Lire Roxanne Bouchard, c’est d’abord l’écouter. La prose de la romancière québécoise est une petite musique qui vous trotte dans la tête bien longtemps après avoir terminé la lecture. On pense à Fred Vargas en France qui a su créer un univers si particulier. Même tour de force chez la Canadienne qui, roman après roman, confirme qu’elle aussi possède une plume originale dans le monde rugueux et misogyne des pêcheurs de la banquise.

On doit cette jolie découverte aux Éditions de l’Aube Noire qui dès 2022 publient « Nous étions le sel de la mer ». Le titre cartonne immédiatement et emporte l’année suivante le Prix des lecteurs Quais du Polar/Journal du Dimanche et celui du Festival Étonnants Voyageurs de Saint Malo. Les amateurs du genre se régalent avec ce nouvel inspecteur, Joaquin Moralès. Que vient donc faire un Mexicain dans ces contrées polaires du Canada ?

Suivre son cœur. Bien évidemment. C’est pour une belle Québécoise qu’il a mise enceinte (c’est un homme d’honneur amoureux) que le jeune gaillard a rompu les amarres et quitté définitivement son pays d’Amérique latine. Depuis leur idylle qui leur a donné un fils, Sébastien, s’est mise à tanguer. Enfin, Joaquin ne sait plus trop. Sarah a demandé à prendre un peu le large. À réfléchir. Le voilà donc, le sergent-détective Joaquin Moralès, du poste de police de Bonaventure, pris dans les filets de « La mariée de corail », en Gaspésie (centre-est du Québec). Cet endroit justement choisi par sa femme et où elle ne viendra sans doute jamais.

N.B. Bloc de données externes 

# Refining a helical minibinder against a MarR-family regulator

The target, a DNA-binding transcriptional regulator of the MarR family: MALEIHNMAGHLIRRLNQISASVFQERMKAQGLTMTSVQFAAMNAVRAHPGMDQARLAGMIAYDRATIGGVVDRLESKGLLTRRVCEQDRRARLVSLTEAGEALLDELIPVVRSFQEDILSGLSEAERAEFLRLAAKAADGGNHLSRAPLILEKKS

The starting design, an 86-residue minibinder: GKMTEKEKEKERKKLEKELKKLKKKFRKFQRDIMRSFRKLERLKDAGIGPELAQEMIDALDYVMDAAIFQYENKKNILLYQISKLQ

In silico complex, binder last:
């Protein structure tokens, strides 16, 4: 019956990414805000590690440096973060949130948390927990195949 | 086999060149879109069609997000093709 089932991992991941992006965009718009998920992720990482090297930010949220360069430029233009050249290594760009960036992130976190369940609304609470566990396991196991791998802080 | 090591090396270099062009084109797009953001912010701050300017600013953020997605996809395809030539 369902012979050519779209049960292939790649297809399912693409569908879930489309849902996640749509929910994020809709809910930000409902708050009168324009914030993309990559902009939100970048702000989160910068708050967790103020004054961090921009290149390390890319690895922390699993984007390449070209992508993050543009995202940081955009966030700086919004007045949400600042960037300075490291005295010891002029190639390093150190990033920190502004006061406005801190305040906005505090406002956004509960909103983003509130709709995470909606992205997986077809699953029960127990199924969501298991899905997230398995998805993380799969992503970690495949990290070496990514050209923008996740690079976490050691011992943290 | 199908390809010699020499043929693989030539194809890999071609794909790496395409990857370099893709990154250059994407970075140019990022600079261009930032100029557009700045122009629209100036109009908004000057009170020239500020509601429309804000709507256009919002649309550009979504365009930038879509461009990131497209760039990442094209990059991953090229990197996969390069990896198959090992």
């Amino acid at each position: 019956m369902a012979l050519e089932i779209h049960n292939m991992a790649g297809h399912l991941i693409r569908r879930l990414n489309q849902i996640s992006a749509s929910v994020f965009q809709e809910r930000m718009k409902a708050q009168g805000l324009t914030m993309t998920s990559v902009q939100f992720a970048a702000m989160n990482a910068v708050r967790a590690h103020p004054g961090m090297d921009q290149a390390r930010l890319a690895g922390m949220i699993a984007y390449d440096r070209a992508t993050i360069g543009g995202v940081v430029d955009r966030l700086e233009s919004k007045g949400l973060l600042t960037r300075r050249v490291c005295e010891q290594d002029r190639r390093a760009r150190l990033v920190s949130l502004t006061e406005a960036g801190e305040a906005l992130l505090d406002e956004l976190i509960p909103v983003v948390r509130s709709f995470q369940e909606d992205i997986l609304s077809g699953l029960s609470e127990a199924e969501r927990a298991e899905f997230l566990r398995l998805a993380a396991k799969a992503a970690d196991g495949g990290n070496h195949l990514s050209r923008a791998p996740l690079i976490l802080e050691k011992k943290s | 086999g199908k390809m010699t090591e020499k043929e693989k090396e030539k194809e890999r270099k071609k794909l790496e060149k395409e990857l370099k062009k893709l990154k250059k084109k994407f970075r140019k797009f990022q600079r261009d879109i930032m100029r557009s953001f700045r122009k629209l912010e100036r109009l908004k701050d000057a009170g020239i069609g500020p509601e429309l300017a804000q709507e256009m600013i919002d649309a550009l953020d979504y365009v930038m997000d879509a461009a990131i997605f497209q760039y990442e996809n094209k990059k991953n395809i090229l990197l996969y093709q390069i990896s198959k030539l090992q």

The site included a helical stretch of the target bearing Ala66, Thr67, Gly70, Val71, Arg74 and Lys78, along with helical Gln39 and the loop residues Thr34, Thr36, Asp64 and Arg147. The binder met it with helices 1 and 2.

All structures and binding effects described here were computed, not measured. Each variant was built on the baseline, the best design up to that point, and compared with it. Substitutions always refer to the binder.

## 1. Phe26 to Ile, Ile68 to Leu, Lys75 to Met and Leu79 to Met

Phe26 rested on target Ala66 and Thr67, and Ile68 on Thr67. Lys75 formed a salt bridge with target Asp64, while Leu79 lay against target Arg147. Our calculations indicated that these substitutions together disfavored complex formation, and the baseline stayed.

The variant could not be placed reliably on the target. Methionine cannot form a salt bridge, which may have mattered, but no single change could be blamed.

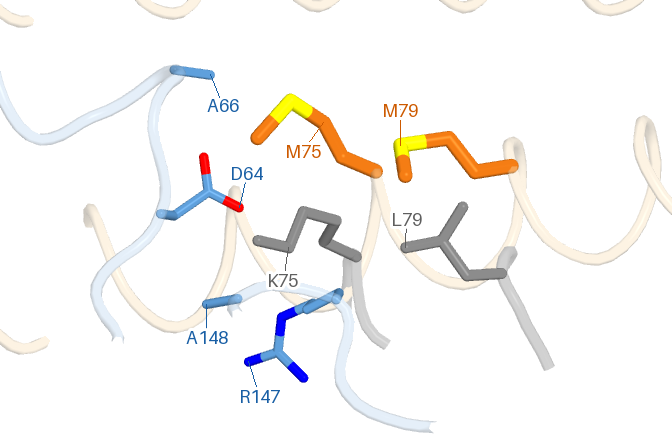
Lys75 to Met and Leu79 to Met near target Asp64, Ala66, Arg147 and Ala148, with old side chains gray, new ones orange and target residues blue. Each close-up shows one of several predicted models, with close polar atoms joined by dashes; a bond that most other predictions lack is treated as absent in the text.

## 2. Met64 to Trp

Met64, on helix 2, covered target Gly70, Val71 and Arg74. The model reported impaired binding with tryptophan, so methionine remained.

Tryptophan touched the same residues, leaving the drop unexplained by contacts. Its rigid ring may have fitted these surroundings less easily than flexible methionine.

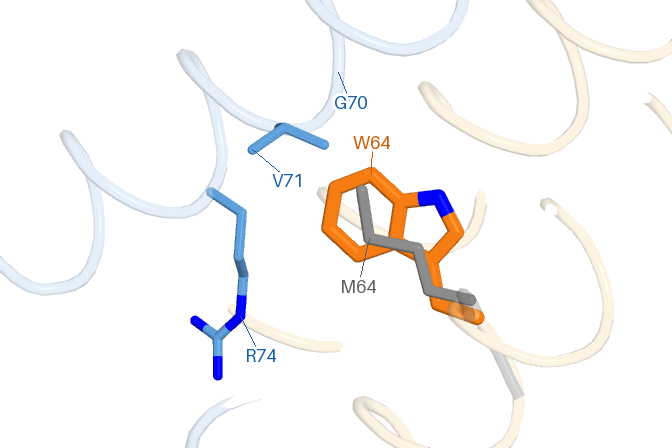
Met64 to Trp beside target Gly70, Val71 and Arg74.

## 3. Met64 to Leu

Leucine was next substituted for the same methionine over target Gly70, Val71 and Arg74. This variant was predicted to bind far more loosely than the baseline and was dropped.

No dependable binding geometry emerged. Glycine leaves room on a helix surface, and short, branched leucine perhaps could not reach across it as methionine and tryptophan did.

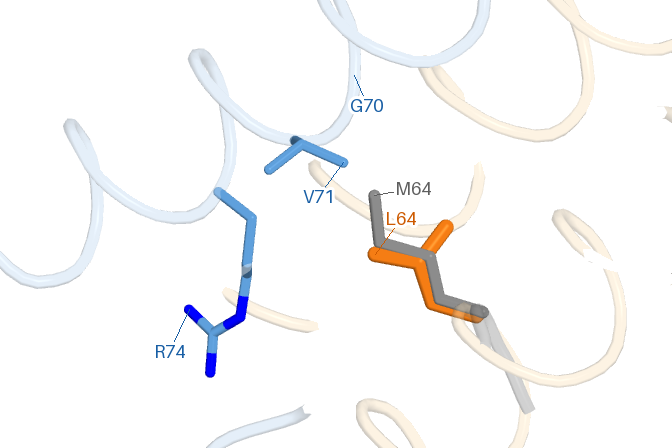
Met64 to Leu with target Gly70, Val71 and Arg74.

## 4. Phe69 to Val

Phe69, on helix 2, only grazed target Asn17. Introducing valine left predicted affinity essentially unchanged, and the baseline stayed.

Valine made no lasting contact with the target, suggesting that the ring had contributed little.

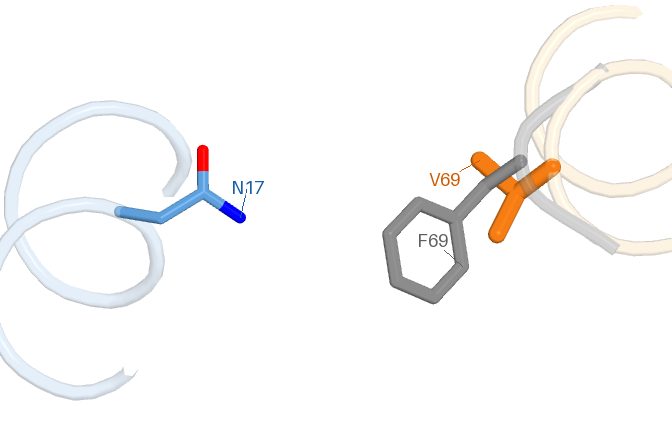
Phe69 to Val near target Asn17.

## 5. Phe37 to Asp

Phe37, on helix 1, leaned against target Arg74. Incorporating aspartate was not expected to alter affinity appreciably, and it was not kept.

« Les femmes de mer ne laissent personne indifférent ». Et surtout pas Angel Roberts, fille de Leeroy Roberts et femme de Clément Cyr. Et surtout capitaine d’un homardier. Pas banal, une dame aux commandes d’un bateau de pêche. Et cette Angel (ange en Anglais), elle en a énervé plus d’un. Son bateau est retrouvé avant son corps. L’accident est exclu. Le suicide ? « La Gaspésie le défie non seulement par sa lenteur, mais aussi par sa douloureuse expérience de l’intimité. Ici, il faut avoir une compréhension intime des gens pour résoudre une affaire. » Les gens de la mer sont comme ceux des montagnes, fermés et rudes. C’est tout à fait par hasard qu’elle a resurgi, « la cage étant ancrée à une sorte d’îlot d’arbres morts qui flottaient entre deux eaux. » Elle avait les bras ouverts vers le ciel, ses cheveux et sa robe ondoyant autour d’elle. La voilà dans sa robe de noces, une tradition qu’elle imposait à la date anniversaire de son mariage depuis dix ans, attachée à un casier de pêche, un casier à homards. Que s’est-il passé cette fois ? Aura-t-elle épousé la mer ? Moralès creuse. Interroge le mari si prompt à s’accuser, écrasé par le deuil, le père, les frères,. Beaucoup de haine sous-jacente, de rancœur dans les familles. Il est aussi question de braconnage et d’argent. Comme toujours.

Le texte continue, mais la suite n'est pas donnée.